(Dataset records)
——————————

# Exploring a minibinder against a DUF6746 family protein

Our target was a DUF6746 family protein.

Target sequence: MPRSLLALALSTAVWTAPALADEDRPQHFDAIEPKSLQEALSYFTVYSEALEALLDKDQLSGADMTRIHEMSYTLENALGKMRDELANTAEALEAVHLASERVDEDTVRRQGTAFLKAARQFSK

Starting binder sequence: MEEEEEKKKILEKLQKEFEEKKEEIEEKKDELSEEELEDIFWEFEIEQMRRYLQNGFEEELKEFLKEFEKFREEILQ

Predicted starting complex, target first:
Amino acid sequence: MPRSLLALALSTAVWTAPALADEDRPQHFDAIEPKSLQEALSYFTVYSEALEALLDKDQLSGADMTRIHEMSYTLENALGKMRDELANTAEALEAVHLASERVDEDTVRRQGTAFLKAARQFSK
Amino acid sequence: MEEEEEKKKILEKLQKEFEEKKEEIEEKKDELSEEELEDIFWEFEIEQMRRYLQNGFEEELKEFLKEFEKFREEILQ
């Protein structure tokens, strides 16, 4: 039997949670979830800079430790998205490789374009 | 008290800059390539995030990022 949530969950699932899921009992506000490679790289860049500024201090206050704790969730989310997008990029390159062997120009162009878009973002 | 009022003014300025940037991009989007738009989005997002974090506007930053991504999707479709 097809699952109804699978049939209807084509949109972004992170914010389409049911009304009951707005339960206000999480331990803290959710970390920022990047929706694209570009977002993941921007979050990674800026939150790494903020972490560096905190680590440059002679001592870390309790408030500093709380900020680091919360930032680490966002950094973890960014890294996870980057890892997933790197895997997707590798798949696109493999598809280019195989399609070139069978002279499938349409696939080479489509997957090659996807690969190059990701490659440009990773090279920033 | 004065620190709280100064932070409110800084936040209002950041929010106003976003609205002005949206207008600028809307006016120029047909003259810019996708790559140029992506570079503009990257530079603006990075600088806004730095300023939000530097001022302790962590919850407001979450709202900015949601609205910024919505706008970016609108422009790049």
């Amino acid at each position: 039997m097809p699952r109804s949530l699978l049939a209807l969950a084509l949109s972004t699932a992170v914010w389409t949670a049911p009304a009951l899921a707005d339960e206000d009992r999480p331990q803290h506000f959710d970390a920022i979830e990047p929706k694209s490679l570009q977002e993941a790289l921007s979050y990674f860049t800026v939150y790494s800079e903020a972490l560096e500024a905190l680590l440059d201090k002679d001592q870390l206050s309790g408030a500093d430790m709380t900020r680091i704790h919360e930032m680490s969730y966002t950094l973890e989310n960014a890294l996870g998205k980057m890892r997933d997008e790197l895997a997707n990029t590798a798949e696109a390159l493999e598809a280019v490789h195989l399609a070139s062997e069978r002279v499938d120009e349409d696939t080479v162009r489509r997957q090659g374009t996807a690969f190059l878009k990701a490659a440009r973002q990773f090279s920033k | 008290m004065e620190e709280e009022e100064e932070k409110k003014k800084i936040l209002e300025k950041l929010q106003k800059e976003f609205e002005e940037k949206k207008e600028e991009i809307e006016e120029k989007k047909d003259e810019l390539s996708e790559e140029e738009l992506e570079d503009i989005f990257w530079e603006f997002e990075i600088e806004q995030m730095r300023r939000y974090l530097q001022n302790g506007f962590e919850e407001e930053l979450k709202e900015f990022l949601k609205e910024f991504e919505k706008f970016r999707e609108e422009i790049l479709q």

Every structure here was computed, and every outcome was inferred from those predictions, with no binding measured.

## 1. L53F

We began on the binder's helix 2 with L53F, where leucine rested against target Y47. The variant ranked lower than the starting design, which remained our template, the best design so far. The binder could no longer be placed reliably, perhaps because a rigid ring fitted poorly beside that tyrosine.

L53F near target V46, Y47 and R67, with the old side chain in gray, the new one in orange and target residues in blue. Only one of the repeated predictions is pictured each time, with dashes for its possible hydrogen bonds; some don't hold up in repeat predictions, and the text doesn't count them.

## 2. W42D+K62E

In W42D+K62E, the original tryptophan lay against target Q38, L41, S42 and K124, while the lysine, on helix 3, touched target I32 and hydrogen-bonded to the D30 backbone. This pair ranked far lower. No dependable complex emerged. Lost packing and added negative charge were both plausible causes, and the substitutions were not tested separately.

——————————

- _Exercise aim_
Return every record above exactly as it appears.

- _Task solution_
# Exploring a minibinder against a DUF6746 family protein

Our target was a DUF6746 family protein.

Target sequence: MPRSLLALALSTAVWTAPALADEDRPQHFDAIEPKSLQEALSYFTVYSEALEALLDKDQLSGADMTRIHEMSYTLENALGKMRDELANTAEALEAVHLASERVDEDTVRRQGTAFLKAARQFSK

Starting binder sequence: MEEEEEKKKILEKLQKEFEEKKEEIEEKKDELSEEELEDIFWEFEIEQMRRYLQNGFEEELKEFLKEFEKFREEILQ

Predicted starting complex, target first:
Amino acid sequence: MPRSLLALALSTAVWTAPALADEDRPQHFDAIEPKSLQEALSYFTVYSEALEALLDKDQLSGADMTRIHEMSYTLENALGKMRDELANTAEALEAVHLASERVDEDTVRRQGTAFLKAARQFSK
Amino acid sequence: MEEEEEKKKILEKLQKEFEEKKEEIEEKKDELSEEELEDIFWEFEIEQMRRYLQNGFEEELKEFLKEFEKFREEILQ
């Protein structure tokens, strides 16, 4: 039997949670979830800079430790998205490789374009 | 008290800059390539995030990022 949530969950699932899921009992506000490679790289860049500024201090206050704790969730989310997008990029390159062997120009162009878009973002 | 009022003014300025940037991009989007738009989005997002974090506007930053991504999707479709 097809699952109804699978049939209807084509949109972004992170914010389409049911009304009951707005339960206000999480331990803290959710970390920022990047929706694209570009977002993941921007979050990674800026939150790494903020972490560096905190680590440059002679001592870390309790408030500093709380900020680091919360930032680490966002950094973890960014890294996870980057890892997933790197895997997707590798798949696109493999598809280019195989399609070139069978002279499938349409696939080479489509997957090659996807690969190059990701490659440009990773090279920033 | 004065620190709280100064932070409110800084936040209002950041929010106003976003609205002005949206207008600028809307006016120029047909003259810019996708790559140029992506570079503009990257530079603006990075600088806004730095300023939000530097001022302790962590919850407001979450709202900015949601609205910024919505706008970016609108422009790049």
């Amino acid at each position: 039997m097809p699952r109804s949530l699978l049939a209807l969950a084509l949109s972004t699932a992170v914010w389409t949670a049911p009304a009951l899921a707005d339960e206000d009992r999480p331990q803290h506000f959710d970390a920022i979830e990047p929706k694209s490679l570009q977002e993941a790289l921007s979050y990674f860049t800026v939150y790494s800079e903020a972490l560096e500024a905190l680590l440059d201090k002679d001592q870390l206050s309790g408030a500093d430790m709380t900020r680091i704790h919360e930032m680490s969730y966002t950094l973890e989310n960014a890294l996870g998205k980057m890892r997933d997008e790197l895997a997707n990029t590798a798949e696109a390159l493999e598809a280019v490789h195989l399609a070139s062997e069978r002279v499938d120009e349409d696939t080479v162009r489509r997957q090659g374009t996807a690969f190059l878009k990701a490659a440009r973002q990773f090279s920033k | 008290m004065e620190e709280e009022e100064e932070k409110k003014k800084i936040l209002e300025k950041l929010q106003k800059e976003f609205e002005e940037k949206k207008e600028e991009i809307e006016e120029k989007k047909d003259e810019l390539s996708e790559e140029e738009l992506e570079d503009i989005f990257w530079e603006f997002e990075i600088e806004q995030m730095r300023r939000y974090l530097q001022n302790g506007f962590e919850e407001e930053l979450k709202e900015f990022l949601k609205e910024f991504e919505k706008f970016r999707e609108e422009i790049l479709q």

Every structure here was computed, and every outcome was inferred from those predictions, with no binding measured.

## 1. L53F

We began on the binder's helix 2 with L53F, where leucine rested against target Y47. The variant ranked lower than the starting design, which remained our template, the best design so far. The binder could no longer be placed reliably, perhaps because a rigid ring fitted poorly beside that tyrosine.

L53F near target V46, Y47 and R67, with the old side chain in gray, the new one in orange and target residues in blue. Only one of the repeated predictions is pictured each time, with dashes for its possible hydrogen bonds; some don't hold up in repeat predictions, and the text doesn't count them.

## 2. W42D+K62E

In W42D+K62E, the original tryptophan lay against target Q38, L41, S42 and K124, while the lysine, on helix 3, touched target I32 and hydrogen-bonded to the D30 backbone. This pair ranked far lower. No dependable complex emerged. Lost packing and added negative charge were both plausible causes, and the substitutions were not tested separately.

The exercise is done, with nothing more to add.